AbstractBrown adipose tissue (BAT) may be an important metabolic regulator of whole-body glucose. While important roles have been ascribed to macrophages in regulating metabolic functions in BAT, little known is known of the roles of other immune cells subsets, particularly dendritic cells (DCs). Eating a high fat diet may compromise the development of hematopoietic stem and progenitor cells (HSPC) – which give rise to DCs – in bone marrow, with less known of its effects in BAT. We have previously demonstrated that ongoing exposure to low-dose ultraviolet radiation (UVR) significantly reduced the ‘whitening’ effect of eating a high-fat diet upon interscapular (i)BAT of mice. Here, we examined whether this observation may be linked to changes in the phenotype of HSPC and myeloid-derived immune cells in iBAT and bone marrow of mice using 12-colour flow cytometry. Many HSPC subsets declined in both iBAT and bone marrow with increasing metabolic dysfunction. Conversely, with rising adiposity and metabolic dysfunction, conventional (c)DCs increased in both of these tissues.
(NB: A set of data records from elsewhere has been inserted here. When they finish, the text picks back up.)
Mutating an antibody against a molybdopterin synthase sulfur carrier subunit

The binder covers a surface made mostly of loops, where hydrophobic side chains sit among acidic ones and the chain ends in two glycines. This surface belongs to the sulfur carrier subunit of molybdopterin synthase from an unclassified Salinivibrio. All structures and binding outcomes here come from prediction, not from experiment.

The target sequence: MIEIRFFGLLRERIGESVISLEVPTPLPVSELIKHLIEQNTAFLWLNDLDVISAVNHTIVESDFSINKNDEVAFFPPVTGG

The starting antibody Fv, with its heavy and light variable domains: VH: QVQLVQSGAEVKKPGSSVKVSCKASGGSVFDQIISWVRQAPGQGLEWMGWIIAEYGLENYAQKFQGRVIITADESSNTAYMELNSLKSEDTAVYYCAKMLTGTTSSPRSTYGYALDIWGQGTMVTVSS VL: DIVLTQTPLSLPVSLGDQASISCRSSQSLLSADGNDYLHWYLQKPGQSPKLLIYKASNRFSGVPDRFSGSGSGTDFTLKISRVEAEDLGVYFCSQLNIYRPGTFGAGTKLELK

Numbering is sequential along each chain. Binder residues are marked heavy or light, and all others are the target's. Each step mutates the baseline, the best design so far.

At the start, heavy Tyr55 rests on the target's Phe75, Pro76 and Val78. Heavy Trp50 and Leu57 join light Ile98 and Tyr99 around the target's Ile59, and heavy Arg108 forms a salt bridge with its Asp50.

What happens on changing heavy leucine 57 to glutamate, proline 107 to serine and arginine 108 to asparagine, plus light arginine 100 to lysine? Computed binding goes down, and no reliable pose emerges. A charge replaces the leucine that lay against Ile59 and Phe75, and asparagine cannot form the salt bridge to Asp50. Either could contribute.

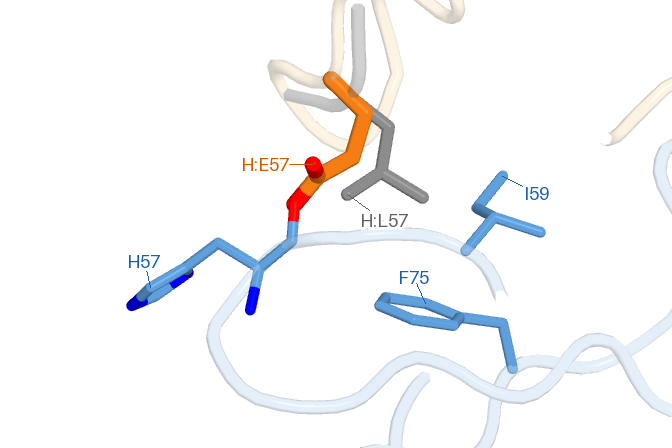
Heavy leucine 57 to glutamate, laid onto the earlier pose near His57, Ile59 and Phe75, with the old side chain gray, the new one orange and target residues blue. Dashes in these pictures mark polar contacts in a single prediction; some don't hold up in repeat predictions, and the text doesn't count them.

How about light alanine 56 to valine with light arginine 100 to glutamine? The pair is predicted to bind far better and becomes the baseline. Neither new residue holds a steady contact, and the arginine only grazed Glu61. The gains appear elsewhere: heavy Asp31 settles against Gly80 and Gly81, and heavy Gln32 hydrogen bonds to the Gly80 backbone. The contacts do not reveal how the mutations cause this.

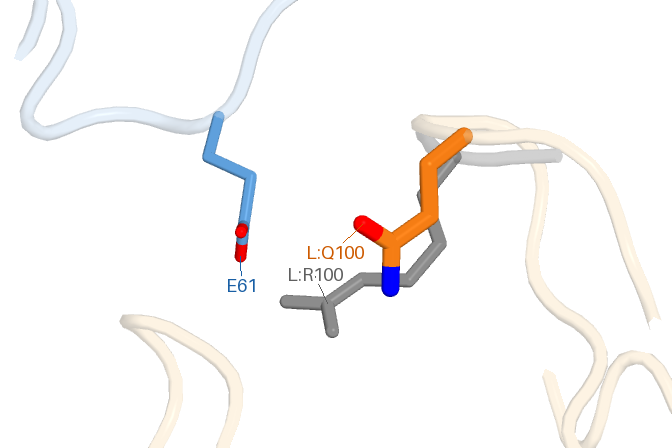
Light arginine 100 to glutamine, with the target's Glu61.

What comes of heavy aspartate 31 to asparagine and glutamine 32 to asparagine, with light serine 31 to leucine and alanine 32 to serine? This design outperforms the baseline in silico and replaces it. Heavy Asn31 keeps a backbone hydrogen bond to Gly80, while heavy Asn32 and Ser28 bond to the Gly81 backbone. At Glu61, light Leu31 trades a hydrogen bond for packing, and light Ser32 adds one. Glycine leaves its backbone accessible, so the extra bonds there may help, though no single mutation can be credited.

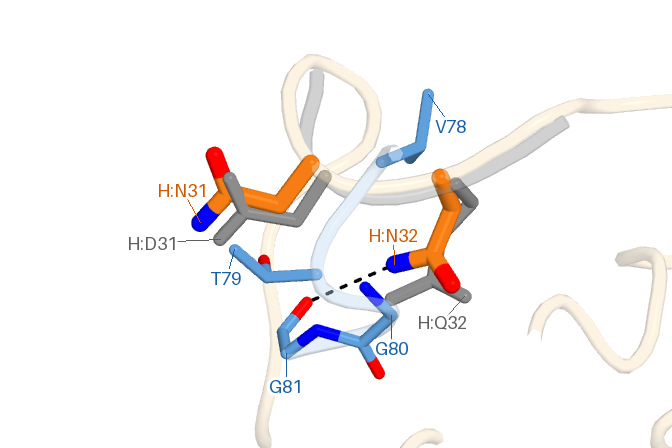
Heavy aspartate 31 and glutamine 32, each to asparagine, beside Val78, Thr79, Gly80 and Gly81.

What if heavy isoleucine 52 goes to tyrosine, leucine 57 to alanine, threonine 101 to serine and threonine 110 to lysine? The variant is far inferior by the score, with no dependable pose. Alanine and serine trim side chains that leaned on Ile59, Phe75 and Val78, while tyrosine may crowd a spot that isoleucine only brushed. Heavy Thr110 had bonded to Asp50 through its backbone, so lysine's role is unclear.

When compared to low-fat diet, consumption of high-fat diet significantly reduced proportions of myeloid, common myeloid and megakaryocyte-erythrocyte progenitors in iBAT, and short-term hematopoietic stem cells in bone marrow. In mice fed a high-fat diet, exposure to low-dose UVR significantly reduced proportions of cDCs in iBAT, independently of nitric oxide release from irradiated skin (blocked using the scavenger, cPTIO), but did not significantly modify HSPC subsets in either tissue. Further studies are needed to determine whether changes in these cell populations contribute towards metabolic dysfunction.